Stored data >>
* * *
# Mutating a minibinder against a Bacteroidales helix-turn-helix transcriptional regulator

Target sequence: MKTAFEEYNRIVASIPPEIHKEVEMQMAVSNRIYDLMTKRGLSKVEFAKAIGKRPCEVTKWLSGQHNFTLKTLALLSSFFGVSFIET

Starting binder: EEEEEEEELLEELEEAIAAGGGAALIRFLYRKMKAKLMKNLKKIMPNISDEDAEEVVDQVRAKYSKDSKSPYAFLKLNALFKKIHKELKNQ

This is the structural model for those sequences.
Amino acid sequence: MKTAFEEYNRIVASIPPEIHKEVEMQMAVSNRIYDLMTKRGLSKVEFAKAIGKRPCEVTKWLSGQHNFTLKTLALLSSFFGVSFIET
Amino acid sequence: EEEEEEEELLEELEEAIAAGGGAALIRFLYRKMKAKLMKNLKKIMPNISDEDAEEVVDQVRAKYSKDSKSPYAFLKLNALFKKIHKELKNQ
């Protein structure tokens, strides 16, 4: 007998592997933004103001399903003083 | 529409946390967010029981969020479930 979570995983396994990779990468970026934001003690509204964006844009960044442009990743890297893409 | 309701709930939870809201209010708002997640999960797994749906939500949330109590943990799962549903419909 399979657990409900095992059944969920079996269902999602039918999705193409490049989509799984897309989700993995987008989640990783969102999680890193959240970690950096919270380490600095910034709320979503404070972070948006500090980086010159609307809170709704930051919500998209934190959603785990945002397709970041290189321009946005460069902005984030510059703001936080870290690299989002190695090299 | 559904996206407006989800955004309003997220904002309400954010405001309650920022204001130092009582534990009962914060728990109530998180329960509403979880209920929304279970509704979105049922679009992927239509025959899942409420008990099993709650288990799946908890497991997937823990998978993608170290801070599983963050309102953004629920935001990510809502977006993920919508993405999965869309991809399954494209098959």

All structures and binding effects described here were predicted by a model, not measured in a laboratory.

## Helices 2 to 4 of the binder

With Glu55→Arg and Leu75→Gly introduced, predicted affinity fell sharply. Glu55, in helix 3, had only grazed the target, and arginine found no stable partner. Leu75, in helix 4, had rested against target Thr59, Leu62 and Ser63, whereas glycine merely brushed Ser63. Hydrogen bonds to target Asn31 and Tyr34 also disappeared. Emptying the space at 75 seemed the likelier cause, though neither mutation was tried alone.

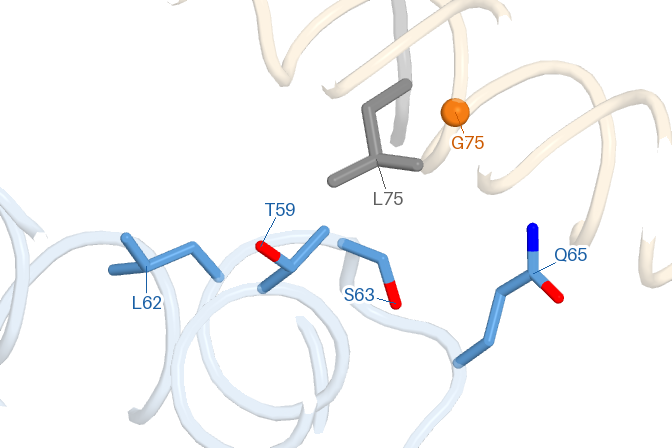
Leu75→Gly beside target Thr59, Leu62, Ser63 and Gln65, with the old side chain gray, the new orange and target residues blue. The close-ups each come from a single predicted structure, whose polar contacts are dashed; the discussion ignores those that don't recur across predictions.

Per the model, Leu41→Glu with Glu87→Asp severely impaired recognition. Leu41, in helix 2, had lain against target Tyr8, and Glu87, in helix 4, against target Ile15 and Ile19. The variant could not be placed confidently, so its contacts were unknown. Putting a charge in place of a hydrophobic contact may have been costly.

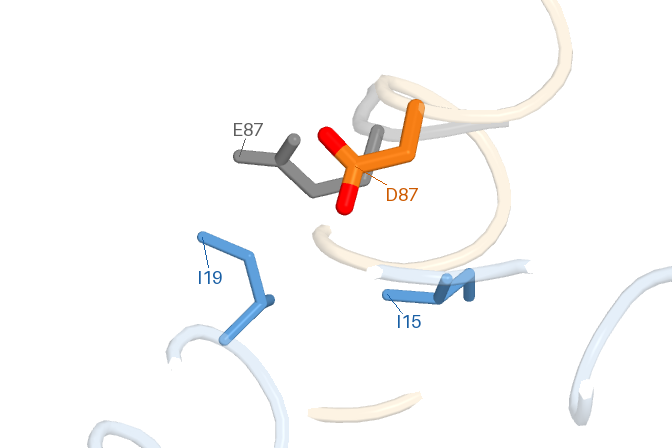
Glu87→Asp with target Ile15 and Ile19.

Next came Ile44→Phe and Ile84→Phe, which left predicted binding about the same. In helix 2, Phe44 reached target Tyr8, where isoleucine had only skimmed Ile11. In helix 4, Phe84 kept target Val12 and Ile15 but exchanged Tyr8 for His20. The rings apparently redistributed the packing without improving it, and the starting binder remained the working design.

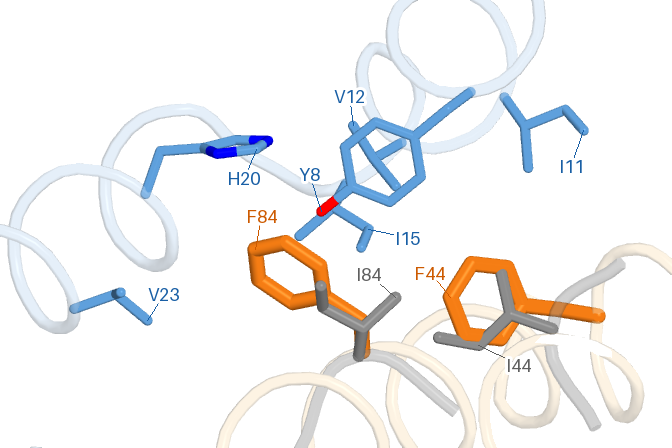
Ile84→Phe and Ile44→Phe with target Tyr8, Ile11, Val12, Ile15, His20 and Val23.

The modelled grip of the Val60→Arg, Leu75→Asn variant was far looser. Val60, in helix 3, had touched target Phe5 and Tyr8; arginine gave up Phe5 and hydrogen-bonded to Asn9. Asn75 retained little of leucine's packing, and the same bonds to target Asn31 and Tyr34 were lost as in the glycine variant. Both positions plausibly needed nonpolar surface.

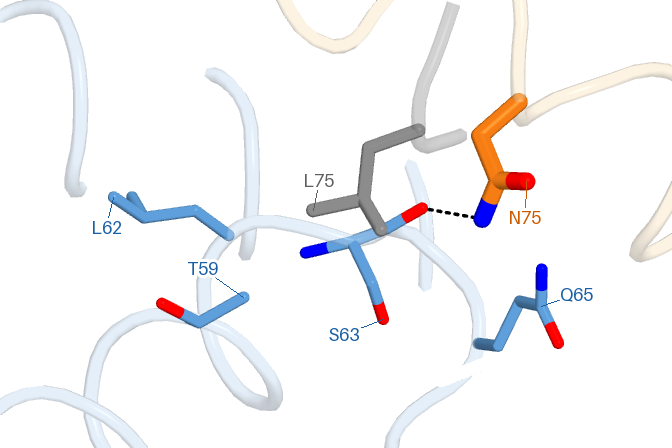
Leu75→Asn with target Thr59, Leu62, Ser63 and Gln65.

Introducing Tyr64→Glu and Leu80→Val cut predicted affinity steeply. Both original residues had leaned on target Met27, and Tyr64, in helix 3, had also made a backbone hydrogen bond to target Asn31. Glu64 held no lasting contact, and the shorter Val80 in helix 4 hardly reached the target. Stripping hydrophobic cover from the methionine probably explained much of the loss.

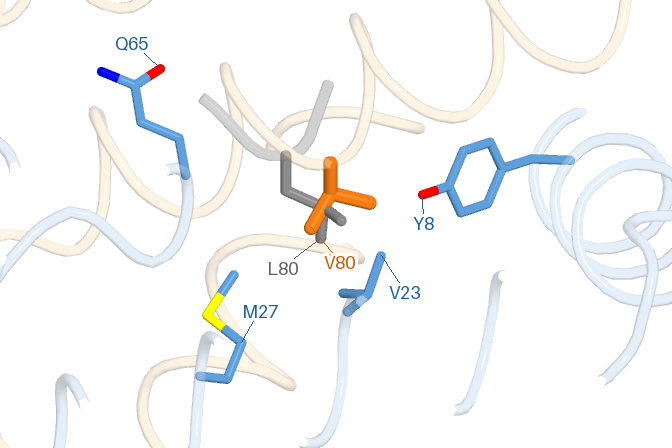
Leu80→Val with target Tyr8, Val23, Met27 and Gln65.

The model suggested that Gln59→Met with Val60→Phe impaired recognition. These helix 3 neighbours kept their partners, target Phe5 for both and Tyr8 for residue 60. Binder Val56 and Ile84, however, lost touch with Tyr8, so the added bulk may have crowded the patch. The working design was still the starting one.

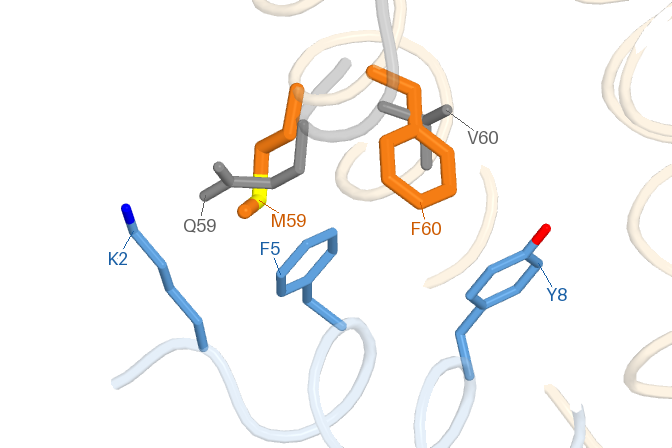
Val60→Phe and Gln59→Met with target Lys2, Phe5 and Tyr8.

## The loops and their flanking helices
* * *
Task objective >> Check the lines above for the word "that" and give the number of lines where it appears, with no other text.

Exercise result >> 2